Will a legal enigma dating back more than a quarter of a century be solved? On December 25, 1995, the headless body of Christophe Doire, 28, was found in a ditch in the Allier. Twenty-seven years later, his 56-year-old widow was indicted for “murder”, announced the public prosecutor of Cusset, Eric Neveu, Thursday, June 30. Franceinfo returns to this “cold case”.
A mysterious disappearance after an argument
At the end of 1995, Christophe Doire was employed at the Vichy slaughterhouses. The young father is “a very good hunter and handler of dogs”relates Le Figaro. But sometimes he ventures “on the lands of other hunting societies”, specifies the daily. This can play tricks on him, like this December 15, when his dog Flora is stolen from him by a hunter he frequents. He finds her the next day, says The Parisian.
On the evening of the 16th, at the family home in Cusset (Allier), an argument broke out with his wife about the fall of a working hair dryer in the bathtub where he was. Annoyed, he then goes to his brother. He spends the evening there before returning home at 11:30 p.m. This is the last time he is seen alive.
His wife reported him missing two days later, on December 18, when hunting friends worried that they hadn’t seen him. His car was then found in Cusset, specifies The Dispatch. A week later, then December 25, his headless body was discovered in a ditch by hunters. The man suffered exsanguination and his head, never found since, was severed with a butcher’s tool, recalls Le Figaro.
Two dismissals and an investigation reopened in 2020
At first, the investigators are interested in the middle of the hunters. The theft of the dog and the violent death put them on this track. The track of a conflict is considered, before being discarded. A first judicial investigation led to a dismissal in 2000. A second judicial investigation opened two years later also led to a dismissal in 2007. Thirteen years later, in May 2020, the investigation was relaunched by the public prosecutor’s office in Cusset to the proofreading of the file. These new investigations lead to the opening of a judicial investigation for “intentional homicide” in November 2021.
A cell of about fifteen investigators, in particular from the research section of Clermont-Ferrand (Puy-de-Dôme), is formed and carries out new hearings and scientific analyses. Samples are taken from certain people around him, dozens of people are interviewed and “numerous technical investigations” are carried out, according to the prosecutor. The body of the victim was even exhumed to carry out new comparative analyses, in particular on the clothes likely to have been worn the evening of his disappearance.
“All the working hypotheses have been considered: the wife, the family, the hunting community, the villainous affair, the romantic relationships of the victim”details the prosecutor of Cusset Eric Neveu. “We brought a fresh look and worked as if we had just discovered the crime scene (…), as if the crime had just been committed”he adds.

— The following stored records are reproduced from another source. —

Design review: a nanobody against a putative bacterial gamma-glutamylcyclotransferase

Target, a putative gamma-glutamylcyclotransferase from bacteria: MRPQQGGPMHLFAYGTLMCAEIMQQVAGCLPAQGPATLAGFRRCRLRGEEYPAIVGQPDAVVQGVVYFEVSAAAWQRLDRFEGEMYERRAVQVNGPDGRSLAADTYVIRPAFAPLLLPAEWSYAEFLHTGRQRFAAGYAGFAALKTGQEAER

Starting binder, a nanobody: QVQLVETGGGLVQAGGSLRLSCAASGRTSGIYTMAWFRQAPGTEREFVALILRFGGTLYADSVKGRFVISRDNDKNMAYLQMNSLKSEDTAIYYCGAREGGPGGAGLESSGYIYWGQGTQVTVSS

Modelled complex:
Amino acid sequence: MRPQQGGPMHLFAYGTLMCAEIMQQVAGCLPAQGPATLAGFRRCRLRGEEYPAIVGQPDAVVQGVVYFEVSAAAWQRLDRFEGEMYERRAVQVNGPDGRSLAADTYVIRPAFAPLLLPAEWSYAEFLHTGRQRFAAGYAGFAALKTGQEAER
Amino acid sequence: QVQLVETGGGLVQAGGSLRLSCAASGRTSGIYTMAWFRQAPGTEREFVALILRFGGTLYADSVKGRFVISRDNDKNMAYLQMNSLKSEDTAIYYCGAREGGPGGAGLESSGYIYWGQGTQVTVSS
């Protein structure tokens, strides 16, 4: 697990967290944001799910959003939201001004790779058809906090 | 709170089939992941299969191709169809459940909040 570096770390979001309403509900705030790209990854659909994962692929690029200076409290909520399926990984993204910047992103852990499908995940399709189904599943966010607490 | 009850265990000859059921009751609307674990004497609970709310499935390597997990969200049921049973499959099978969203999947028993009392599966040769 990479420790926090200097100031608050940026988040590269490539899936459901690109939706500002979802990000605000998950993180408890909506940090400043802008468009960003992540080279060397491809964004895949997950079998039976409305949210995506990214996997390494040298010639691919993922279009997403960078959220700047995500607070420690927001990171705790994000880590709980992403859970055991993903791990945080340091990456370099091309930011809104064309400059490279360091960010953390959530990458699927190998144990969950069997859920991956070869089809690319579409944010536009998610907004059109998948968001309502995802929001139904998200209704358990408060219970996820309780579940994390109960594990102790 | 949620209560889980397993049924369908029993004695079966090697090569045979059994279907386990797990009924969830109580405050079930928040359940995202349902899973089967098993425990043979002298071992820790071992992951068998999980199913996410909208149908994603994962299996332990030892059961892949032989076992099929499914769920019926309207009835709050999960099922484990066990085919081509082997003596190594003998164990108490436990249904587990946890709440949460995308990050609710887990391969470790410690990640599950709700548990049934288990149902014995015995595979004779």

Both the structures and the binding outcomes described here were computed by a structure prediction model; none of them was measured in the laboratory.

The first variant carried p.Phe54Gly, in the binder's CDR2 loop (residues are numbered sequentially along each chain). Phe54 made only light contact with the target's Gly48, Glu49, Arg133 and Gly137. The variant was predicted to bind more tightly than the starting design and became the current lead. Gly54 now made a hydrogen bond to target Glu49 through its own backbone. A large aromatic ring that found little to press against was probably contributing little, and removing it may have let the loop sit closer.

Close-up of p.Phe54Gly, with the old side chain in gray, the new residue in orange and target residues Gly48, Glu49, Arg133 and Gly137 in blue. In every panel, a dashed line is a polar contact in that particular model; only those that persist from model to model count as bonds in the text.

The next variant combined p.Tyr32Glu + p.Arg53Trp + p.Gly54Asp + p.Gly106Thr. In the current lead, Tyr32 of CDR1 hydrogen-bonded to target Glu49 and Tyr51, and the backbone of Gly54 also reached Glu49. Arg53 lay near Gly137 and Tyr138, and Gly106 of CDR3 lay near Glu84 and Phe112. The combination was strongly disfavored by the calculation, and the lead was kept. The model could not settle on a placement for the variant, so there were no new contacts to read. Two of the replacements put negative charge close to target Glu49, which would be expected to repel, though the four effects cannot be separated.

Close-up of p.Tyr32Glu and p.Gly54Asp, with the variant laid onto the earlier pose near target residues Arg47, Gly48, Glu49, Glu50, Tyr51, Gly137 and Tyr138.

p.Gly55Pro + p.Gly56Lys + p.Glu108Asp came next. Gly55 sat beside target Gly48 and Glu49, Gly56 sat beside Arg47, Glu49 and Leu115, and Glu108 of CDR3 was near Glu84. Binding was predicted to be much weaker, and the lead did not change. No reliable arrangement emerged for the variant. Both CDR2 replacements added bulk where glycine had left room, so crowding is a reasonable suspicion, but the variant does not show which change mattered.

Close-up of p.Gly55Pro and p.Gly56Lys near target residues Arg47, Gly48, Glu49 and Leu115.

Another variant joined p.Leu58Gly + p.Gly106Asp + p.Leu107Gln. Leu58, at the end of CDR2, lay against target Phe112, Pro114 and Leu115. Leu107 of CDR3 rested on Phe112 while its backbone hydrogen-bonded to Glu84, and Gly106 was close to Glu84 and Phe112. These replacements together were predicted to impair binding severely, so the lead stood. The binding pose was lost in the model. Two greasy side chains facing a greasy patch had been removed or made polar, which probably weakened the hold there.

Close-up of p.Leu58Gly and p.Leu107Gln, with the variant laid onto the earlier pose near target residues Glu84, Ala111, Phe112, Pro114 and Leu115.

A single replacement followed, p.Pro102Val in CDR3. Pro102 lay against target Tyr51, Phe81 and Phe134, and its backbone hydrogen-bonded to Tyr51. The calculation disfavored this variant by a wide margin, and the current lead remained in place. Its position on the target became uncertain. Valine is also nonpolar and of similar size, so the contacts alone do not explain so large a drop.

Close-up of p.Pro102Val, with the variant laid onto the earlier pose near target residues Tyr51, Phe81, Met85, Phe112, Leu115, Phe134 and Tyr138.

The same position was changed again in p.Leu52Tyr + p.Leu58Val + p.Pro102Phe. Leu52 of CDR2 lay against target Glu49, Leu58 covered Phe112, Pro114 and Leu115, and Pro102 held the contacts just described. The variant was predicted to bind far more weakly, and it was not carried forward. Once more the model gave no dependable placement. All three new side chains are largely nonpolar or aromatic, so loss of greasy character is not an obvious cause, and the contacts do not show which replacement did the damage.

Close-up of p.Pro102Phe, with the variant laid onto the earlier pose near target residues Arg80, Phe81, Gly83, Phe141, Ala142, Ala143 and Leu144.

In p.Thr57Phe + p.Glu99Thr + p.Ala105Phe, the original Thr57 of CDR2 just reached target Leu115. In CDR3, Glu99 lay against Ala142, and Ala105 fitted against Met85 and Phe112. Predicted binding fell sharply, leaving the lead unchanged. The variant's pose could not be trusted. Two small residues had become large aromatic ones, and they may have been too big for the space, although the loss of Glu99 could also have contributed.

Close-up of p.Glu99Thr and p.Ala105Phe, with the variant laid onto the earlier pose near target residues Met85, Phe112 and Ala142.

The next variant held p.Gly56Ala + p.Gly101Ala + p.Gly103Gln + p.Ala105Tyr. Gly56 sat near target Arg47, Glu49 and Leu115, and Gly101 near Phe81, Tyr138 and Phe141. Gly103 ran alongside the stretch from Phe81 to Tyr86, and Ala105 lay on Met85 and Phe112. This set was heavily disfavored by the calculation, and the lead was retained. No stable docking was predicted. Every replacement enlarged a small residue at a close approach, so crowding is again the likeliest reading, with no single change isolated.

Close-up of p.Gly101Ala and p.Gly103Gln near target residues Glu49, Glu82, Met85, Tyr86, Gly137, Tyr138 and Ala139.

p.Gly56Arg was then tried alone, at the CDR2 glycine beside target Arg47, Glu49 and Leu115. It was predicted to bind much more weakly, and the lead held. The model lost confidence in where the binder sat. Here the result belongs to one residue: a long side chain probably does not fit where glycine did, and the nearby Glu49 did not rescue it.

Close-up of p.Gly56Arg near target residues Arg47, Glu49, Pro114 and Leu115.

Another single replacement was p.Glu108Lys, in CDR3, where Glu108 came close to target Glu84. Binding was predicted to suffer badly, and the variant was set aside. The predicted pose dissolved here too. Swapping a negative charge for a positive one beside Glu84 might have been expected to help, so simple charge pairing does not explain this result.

“On a criminal analysis, you have to be very humble: sometimes you are lucky, sometimes you are less lucky, but it is easier to investigate with the means that we have in 2022 than in 1995.”
Eric Neveu, prosecutor of Cussetat a press conference
Widow indicted, other possible arrests
The investigators plunged back into the stormy life of the couple as it appeared over the course of the investigations and the hearings. They ended up targeting the victim’s widow, nearly three decades after the murder. While in police custody, she did not “neither denied nor confirmed” the facts, explained the prosecutor.
The magistrate especially noted “its lack of credible explanations” even “his denial, in particular on the situation of his couple”. She “denies conflictual relations with her husband” who nevertheless “stand out from the testimonies and have been highlighted”said Eric Neveu.
Without revealing further the investigation, the prosecutor believes that “serious and consistent clues” put “evidence of his participation in the murder of Christophe Doire”. Even though “the precise circumstances of this acting out require further investigations”note Eric Nephew. The magistrate also reveals that the suspect was able to be helped. Some “elements allow today to consider” that she wouldn’t have acted alone “over the whole process” and “there could be other arrests”, according to him. This 56-year-old woman “incurs a 30-year prison sentence”concluded the prosecutor.